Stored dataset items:
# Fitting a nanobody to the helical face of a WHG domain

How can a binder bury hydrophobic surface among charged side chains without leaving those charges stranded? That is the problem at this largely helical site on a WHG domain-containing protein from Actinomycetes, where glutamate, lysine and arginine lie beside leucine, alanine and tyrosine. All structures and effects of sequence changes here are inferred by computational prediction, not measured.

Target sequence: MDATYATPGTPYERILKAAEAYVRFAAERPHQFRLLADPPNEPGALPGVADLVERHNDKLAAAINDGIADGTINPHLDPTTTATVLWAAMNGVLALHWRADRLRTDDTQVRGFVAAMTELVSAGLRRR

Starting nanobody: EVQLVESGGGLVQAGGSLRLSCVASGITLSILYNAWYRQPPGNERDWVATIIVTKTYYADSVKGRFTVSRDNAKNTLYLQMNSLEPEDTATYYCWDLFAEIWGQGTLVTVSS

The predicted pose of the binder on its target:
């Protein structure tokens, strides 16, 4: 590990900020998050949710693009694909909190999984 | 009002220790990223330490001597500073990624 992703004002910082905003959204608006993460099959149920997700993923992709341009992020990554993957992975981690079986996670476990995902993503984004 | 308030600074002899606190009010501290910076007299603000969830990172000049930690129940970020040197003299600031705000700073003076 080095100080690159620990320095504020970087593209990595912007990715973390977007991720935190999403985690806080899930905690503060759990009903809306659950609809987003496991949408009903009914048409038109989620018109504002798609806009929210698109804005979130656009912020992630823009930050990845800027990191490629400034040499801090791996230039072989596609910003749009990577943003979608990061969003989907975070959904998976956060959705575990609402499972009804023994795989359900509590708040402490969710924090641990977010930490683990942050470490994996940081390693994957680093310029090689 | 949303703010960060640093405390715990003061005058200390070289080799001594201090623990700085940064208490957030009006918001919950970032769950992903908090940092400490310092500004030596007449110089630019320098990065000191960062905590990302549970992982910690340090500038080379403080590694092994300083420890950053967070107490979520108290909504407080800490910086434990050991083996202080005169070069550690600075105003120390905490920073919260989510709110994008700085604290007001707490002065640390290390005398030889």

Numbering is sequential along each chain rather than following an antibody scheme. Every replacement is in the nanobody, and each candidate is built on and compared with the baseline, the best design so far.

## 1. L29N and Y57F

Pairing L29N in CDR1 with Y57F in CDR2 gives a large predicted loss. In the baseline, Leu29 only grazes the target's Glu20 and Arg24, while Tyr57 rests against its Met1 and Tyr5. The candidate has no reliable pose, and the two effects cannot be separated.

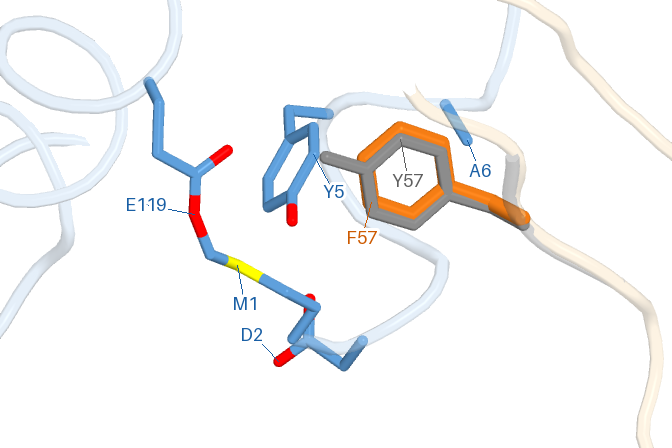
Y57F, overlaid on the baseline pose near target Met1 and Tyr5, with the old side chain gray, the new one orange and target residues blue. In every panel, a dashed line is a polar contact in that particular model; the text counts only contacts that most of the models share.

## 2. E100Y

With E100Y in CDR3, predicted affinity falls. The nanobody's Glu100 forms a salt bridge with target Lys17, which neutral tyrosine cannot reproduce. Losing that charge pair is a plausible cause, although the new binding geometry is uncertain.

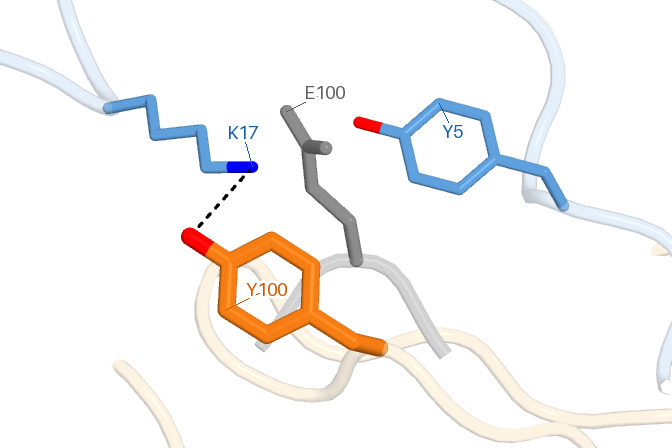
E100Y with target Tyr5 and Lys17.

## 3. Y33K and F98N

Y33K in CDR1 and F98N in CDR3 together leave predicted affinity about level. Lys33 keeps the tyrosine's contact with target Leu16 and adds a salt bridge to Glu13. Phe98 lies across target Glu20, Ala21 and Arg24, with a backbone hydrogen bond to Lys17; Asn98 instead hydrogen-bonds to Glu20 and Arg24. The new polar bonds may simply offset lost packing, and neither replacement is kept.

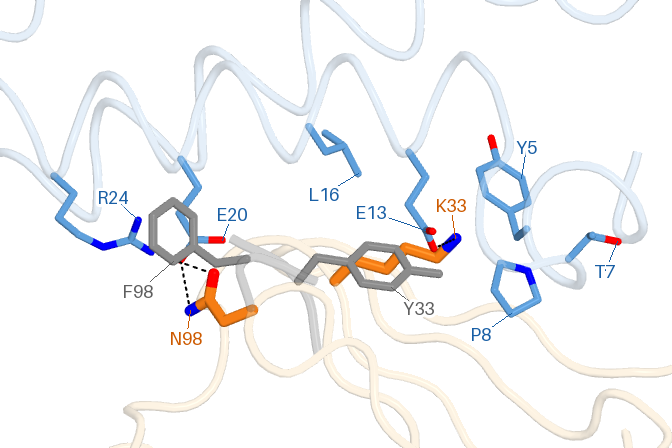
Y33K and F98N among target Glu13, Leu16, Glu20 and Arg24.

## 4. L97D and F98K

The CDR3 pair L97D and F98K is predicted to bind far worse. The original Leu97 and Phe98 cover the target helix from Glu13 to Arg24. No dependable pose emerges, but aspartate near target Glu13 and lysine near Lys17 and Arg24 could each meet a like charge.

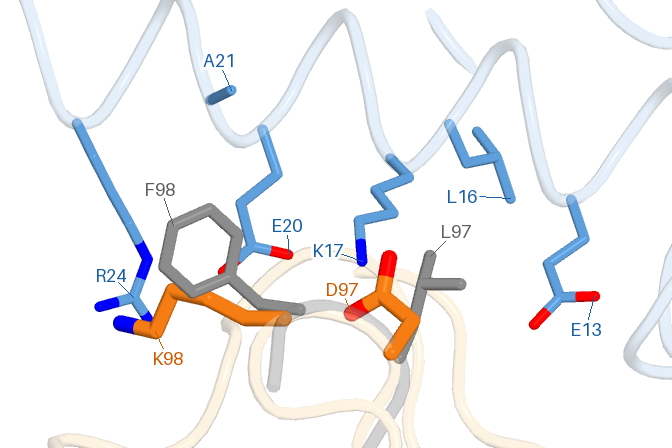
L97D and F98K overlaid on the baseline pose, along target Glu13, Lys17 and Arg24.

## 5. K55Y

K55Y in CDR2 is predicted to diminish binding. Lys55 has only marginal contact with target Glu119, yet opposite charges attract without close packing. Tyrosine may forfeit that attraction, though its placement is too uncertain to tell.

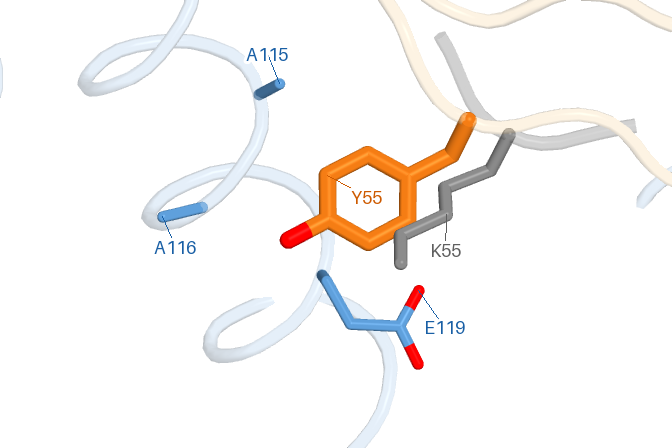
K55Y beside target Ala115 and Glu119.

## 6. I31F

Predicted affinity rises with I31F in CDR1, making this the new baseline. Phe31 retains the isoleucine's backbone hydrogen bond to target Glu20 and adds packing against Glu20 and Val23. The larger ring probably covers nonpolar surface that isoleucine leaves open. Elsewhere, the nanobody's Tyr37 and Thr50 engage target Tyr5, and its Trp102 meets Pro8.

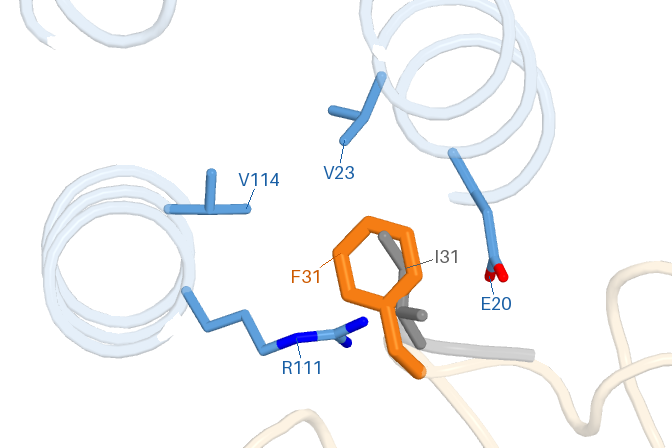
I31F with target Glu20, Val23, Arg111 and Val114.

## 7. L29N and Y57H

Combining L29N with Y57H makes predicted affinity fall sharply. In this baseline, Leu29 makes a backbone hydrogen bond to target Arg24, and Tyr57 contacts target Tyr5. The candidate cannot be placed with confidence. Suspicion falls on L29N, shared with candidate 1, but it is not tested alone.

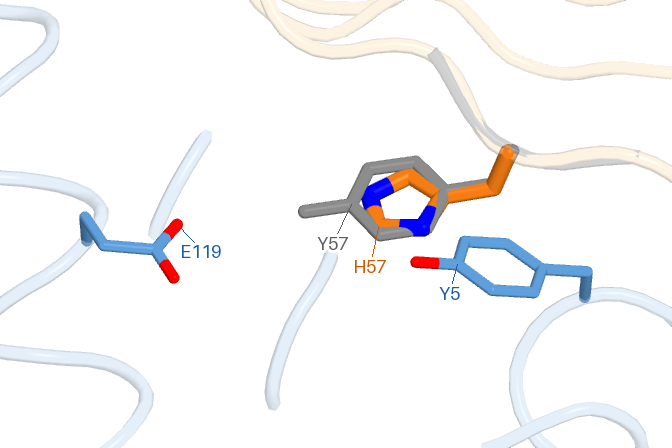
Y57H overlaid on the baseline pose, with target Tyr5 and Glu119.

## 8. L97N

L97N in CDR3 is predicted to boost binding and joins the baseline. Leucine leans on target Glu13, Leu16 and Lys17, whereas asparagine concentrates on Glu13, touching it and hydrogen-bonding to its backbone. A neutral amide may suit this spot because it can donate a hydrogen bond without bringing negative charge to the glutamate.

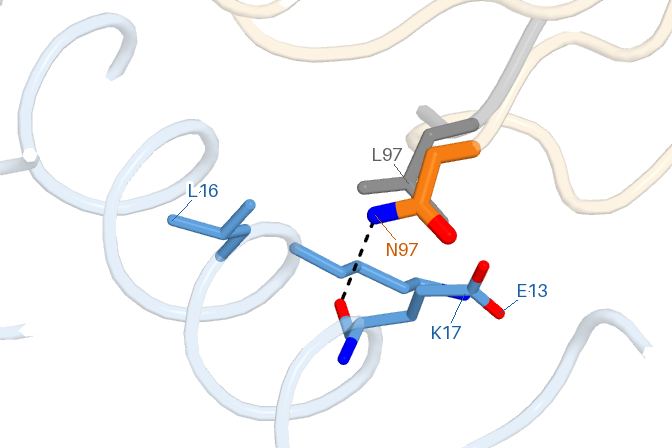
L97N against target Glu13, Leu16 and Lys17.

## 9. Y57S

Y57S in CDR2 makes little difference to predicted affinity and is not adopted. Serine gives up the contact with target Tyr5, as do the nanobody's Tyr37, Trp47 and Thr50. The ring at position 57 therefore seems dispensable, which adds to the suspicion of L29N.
* * *
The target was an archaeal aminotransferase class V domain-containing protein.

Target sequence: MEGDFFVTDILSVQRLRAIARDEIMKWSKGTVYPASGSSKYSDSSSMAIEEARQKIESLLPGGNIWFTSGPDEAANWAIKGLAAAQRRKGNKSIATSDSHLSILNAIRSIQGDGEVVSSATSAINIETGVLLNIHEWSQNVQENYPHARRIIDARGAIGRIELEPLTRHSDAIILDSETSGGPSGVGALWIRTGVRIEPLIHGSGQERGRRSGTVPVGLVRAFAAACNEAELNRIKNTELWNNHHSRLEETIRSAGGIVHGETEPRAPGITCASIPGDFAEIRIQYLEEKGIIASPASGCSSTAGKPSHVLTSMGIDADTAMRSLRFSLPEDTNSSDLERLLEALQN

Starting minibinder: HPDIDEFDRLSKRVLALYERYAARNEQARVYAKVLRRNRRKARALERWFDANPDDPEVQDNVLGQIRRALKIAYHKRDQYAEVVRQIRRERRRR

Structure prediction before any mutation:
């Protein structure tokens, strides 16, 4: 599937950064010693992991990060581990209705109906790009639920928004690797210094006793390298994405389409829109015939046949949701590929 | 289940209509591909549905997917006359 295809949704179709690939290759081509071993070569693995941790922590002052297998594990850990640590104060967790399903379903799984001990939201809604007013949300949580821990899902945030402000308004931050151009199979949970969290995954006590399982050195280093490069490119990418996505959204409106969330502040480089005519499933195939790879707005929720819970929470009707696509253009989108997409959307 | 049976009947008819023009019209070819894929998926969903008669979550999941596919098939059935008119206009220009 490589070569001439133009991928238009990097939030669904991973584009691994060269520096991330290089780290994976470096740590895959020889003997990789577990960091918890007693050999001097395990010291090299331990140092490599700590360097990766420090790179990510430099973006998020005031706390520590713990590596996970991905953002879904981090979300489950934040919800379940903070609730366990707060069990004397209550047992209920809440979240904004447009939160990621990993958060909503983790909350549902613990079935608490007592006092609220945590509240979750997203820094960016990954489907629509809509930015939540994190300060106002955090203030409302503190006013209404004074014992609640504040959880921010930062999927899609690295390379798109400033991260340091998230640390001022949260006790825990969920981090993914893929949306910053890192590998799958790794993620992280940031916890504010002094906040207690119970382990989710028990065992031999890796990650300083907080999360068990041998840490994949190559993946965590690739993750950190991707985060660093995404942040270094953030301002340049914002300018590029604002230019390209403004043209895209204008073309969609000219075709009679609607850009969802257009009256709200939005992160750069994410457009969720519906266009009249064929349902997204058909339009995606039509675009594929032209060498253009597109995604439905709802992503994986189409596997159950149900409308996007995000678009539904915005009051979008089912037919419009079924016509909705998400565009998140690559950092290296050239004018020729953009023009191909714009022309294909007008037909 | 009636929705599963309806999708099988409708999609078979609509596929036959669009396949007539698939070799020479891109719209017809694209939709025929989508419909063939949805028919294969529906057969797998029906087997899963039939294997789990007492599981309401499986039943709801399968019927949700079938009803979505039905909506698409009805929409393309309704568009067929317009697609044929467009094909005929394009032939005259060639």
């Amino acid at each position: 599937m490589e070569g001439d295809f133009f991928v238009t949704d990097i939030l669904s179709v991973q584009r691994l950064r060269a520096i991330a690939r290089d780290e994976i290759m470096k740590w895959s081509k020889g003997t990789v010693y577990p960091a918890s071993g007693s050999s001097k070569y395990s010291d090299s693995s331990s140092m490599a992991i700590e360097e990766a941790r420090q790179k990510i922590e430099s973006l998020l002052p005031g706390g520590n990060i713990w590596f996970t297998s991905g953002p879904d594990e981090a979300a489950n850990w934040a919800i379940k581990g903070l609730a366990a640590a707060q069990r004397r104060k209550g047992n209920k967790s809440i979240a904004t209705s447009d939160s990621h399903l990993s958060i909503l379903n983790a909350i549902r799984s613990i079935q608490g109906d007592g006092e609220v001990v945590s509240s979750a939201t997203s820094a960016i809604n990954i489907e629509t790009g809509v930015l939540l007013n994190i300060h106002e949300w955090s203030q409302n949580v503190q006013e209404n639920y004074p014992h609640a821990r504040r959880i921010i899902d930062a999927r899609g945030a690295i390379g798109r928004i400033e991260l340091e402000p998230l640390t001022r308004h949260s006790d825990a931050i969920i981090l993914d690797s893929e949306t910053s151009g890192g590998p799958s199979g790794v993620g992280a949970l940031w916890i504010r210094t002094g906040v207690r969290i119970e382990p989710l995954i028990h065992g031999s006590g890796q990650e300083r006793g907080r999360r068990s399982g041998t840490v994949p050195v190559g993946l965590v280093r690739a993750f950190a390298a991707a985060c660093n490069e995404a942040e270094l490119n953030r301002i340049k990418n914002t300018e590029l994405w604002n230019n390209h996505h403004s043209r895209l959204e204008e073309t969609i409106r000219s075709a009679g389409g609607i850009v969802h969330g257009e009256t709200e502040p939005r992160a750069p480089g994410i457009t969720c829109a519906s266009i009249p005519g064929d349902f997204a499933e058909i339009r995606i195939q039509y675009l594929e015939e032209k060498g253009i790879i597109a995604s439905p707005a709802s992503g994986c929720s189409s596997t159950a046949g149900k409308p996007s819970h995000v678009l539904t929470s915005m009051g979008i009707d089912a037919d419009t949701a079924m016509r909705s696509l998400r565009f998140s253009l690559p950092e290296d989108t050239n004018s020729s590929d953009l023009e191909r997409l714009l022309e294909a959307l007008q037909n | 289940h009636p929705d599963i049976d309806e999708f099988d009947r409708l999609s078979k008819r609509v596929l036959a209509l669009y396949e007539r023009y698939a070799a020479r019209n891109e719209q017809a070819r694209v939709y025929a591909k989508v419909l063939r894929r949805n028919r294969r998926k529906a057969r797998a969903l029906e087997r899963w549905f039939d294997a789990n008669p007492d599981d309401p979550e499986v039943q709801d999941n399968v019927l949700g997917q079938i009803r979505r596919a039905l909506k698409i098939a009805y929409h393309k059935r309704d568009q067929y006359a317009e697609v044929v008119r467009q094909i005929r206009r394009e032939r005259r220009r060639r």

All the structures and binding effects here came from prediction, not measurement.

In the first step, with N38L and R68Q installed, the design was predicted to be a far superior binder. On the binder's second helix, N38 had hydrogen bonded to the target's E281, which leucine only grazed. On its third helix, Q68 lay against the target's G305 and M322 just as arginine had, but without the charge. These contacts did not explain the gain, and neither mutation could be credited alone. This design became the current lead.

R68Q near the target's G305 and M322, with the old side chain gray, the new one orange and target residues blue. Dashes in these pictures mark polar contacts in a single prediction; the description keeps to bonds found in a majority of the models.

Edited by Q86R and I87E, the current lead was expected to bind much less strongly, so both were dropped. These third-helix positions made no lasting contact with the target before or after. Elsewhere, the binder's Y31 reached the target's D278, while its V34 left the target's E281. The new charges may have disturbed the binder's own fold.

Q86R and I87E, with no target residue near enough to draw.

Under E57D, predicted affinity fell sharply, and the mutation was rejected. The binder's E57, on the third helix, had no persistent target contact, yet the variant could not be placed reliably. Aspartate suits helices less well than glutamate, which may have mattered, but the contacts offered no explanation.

§ **Problem**
Look through the entries above. Copy each line in which the string "gives" occurs.

§ **Reply to the exercise**
Pairing L29N in CDR1 with Y57F in CDR2 gives a large predicted loss. In the baseline, Leu29 only grazes the target's Glu20 and Arg24, while Tyr57 rests against its Met1 and Tyr5. The candidate has no reliable pose, and the two effects cannot be separated.
Y57S in CDR2 makes little difference to predicted affinity and is not adopted. Serine gives up the contact with target Tyr5, as do the nanobody's Tyr37, Trp47 and Thr50. The ring at position 57 therefore seems dispensable, which adds to the suspicion of L29N.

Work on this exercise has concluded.